Western blot analysis

HepG2 and Hep3B cells (5 × 10⁵ cells) were seeded in T25 flasks. One day after seeding, cells were subjected to indicated treatment for 48 hr. Cells were rinsed with ice cold PBS followed by extraction in 500 μl RIPA lysis buffer (Life Technologies, Carlsbad, CA, USA). Equal amounts of proteins, as determined by the BCA protocol (Pierce, Rockford, IL, USA), were run on 10% Tris-Glycine gels (Invitrogen) and then transferred to PVDF membranes (Whatman).

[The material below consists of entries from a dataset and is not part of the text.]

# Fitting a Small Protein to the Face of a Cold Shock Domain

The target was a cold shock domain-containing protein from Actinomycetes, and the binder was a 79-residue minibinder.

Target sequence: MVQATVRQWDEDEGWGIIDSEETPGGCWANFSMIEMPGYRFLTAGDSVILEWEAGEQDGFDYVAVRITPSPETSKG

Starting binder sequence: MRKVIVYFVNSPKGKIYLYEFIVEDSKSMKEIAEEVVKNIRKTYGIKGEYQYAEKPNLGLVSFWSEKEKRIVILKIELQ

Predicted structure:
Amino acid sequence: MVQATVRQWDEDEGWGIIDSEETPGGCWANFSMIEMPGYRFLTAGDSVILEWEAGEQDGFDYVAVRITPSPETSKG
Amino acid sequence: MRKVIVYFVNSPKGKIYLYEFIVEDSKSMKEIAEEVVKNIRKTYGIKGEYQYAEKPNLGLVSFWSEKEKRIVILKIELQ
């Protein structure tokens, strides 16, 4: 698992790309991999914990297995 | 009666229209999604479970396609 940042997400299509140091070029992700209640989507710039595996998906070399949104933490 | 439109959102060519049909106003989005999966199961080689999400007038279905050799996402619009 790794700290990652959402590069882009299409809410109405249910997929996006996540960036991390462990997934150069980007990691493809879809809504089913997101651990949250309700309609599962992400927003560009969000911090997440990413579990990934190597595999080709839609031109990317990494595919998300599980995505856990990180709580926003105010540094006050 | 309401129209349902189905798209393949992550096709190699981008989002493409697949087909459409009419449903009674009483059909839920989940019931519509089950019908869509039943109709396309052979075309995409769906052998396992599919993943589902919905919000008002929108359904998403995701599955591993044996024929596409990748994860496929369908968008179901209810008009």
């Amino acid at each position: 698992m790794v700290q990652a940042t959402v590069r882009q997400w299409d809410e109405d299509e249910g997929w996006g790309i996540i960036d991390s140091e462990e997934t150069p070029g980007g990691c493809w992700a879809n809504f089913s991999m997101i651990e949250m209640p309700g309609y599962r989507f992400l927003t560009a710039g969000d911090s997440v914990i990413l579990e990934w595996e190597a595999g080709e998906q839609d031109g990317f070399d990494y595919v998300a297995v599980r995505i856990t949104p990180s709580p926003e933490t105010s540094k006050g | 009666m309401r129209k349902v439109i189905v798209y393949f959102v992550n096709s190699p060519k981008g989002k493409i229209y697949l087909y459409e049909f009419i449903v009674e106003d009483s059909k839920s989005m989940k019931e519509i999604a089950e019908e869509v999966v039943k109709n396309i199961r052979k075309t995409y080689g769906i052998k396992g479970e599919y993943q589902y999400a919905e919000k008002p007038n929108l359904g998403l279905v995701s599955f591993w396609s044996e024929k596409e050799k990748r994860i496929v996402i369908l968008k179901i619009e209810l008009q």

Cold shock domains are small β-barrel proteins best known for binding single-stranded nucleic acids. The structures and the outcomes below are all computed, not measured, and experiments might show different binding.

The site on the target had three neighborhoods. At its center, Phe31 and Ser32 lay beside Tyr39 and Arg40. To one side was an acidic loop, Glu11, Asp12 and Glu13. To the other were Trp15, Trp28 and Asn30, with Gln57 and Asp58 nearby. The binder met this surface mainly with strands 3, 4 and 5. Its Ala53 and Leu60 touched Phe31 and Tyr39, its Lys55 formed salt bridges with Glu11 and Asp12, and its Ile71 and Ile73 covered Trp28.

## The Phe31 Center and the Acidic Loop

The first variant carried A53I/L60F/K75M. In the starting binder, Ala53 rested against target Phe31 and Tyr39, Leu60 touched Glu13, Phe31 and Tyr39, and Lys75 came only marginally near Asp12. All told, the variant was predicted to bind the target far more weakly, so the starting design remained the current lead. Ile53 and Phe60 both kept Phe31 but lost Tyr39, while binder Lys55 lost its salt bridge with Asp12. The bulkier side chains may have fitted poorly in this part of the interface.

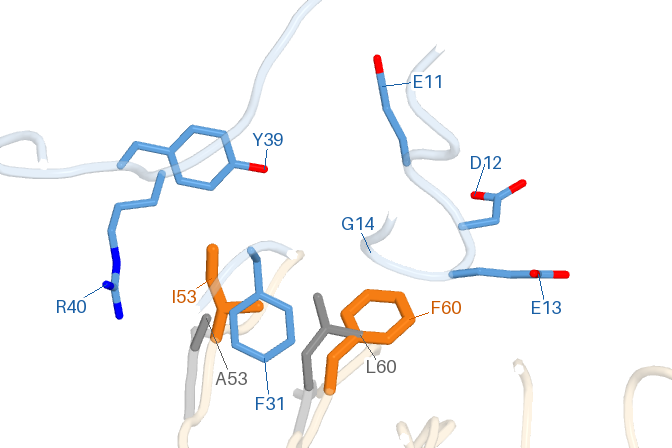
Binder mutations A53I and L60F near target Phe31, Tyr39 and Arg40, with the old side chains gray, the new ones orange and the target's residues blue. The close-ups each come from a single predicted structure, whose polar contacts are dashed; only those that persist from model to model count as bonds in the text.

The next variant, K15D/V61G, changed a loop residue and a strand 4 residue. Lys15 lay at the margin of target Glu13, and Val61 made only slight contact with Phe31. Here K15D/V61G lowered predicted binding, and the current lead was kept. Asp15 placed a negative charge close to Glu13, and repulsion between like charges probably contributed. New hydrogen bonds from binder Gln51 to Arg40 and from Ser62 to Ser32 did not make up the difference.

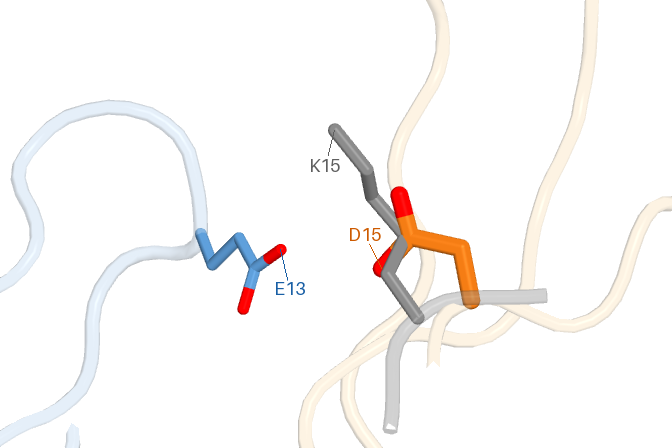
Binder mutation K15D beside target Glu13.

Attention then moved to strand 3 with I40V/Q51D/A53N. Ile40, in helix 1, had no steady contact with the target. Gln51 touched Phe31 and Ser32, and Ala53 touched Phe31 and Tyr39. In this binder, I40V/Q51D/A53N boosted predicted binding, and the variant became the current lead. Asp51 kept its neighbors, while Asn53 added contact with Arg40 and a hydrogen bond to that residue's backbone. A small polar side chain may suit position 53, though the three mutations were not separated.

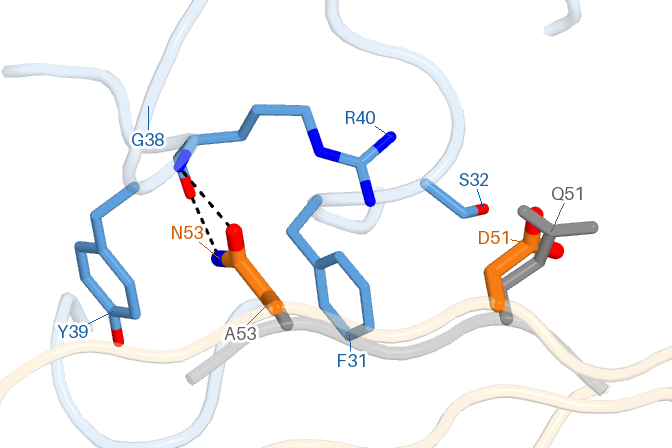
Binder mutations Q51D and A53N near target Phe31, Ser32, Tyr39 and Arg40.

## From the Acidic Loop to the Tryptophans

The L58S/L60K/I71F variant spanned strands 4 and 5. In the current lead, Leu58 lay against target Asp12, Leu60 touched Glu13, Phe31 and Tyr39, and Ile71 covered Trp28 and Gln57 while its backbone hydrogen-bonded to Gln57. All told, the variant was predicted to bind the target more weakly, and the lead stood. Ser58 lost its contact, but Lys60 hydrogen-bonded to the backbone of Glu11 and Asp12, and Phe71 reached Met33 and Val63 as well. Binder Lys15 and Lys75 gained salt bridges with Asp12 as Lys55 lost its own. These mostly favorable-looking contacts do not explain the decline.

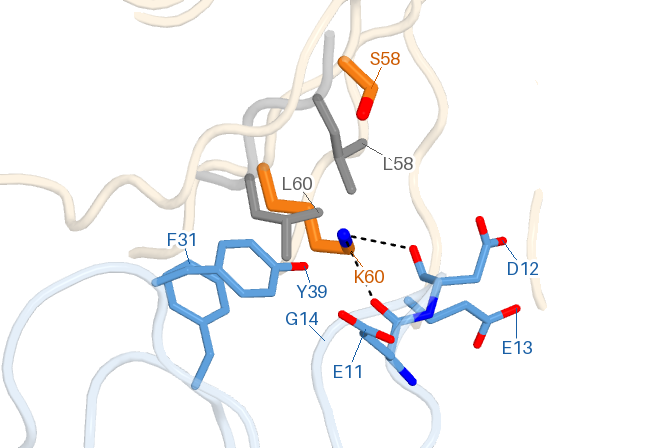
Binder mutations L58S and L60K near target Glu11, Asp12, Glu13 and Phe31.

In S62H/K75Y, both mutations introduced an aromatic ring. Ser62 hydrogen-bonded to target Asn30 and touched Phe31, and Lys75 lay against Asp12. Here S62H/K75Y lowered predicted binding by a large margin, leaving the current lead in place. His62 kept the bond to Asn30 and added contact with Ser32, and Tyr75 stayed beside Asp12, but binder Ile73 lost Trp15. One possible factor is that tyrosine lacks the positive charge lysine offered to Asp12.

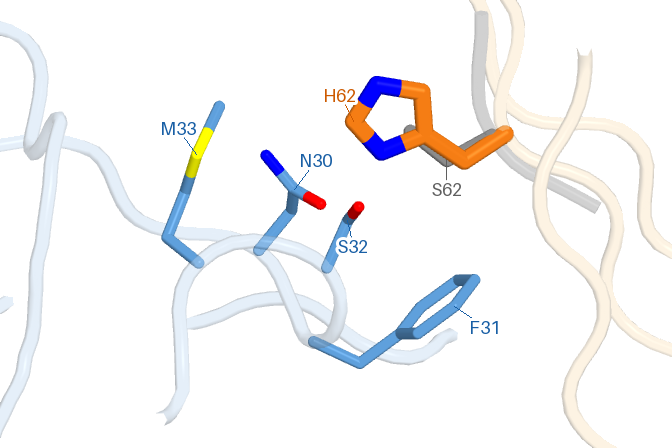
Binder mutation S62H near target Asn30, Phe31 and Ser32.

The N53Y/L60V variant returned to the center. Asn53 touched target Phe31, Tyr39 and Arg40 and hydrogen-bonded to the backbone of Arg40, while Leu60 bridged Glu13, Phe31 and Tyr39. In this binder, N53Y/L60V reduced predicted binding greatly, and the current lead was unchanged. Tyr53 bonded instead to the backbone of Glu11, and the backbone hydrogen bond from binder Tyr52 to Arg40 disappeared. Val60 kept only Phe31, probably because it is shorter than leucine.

The membranes were blocked with 0.1% I-Block (Applied Biosystems, Foster, CA, USA) in PBS-T (0.1% Tween-20), followed by incubation with primary antibodies against P-gp (ab170904, Abcam), MRP2 (R260, Cell Signaling), SF3B3 (ab209402, Abcam), GAPDH (ab9484, Abcam), CD9 (ab92726, Abcam), CD63 (ab134045, Abcam), and Alix (3A9, Cell Signaling). Bands were detected using SuperSignal West Pico chemiluminescent protein detection kits (Pierce). Each experiment was repeated three times. The densities of the bands were analyzed using ImageJ software.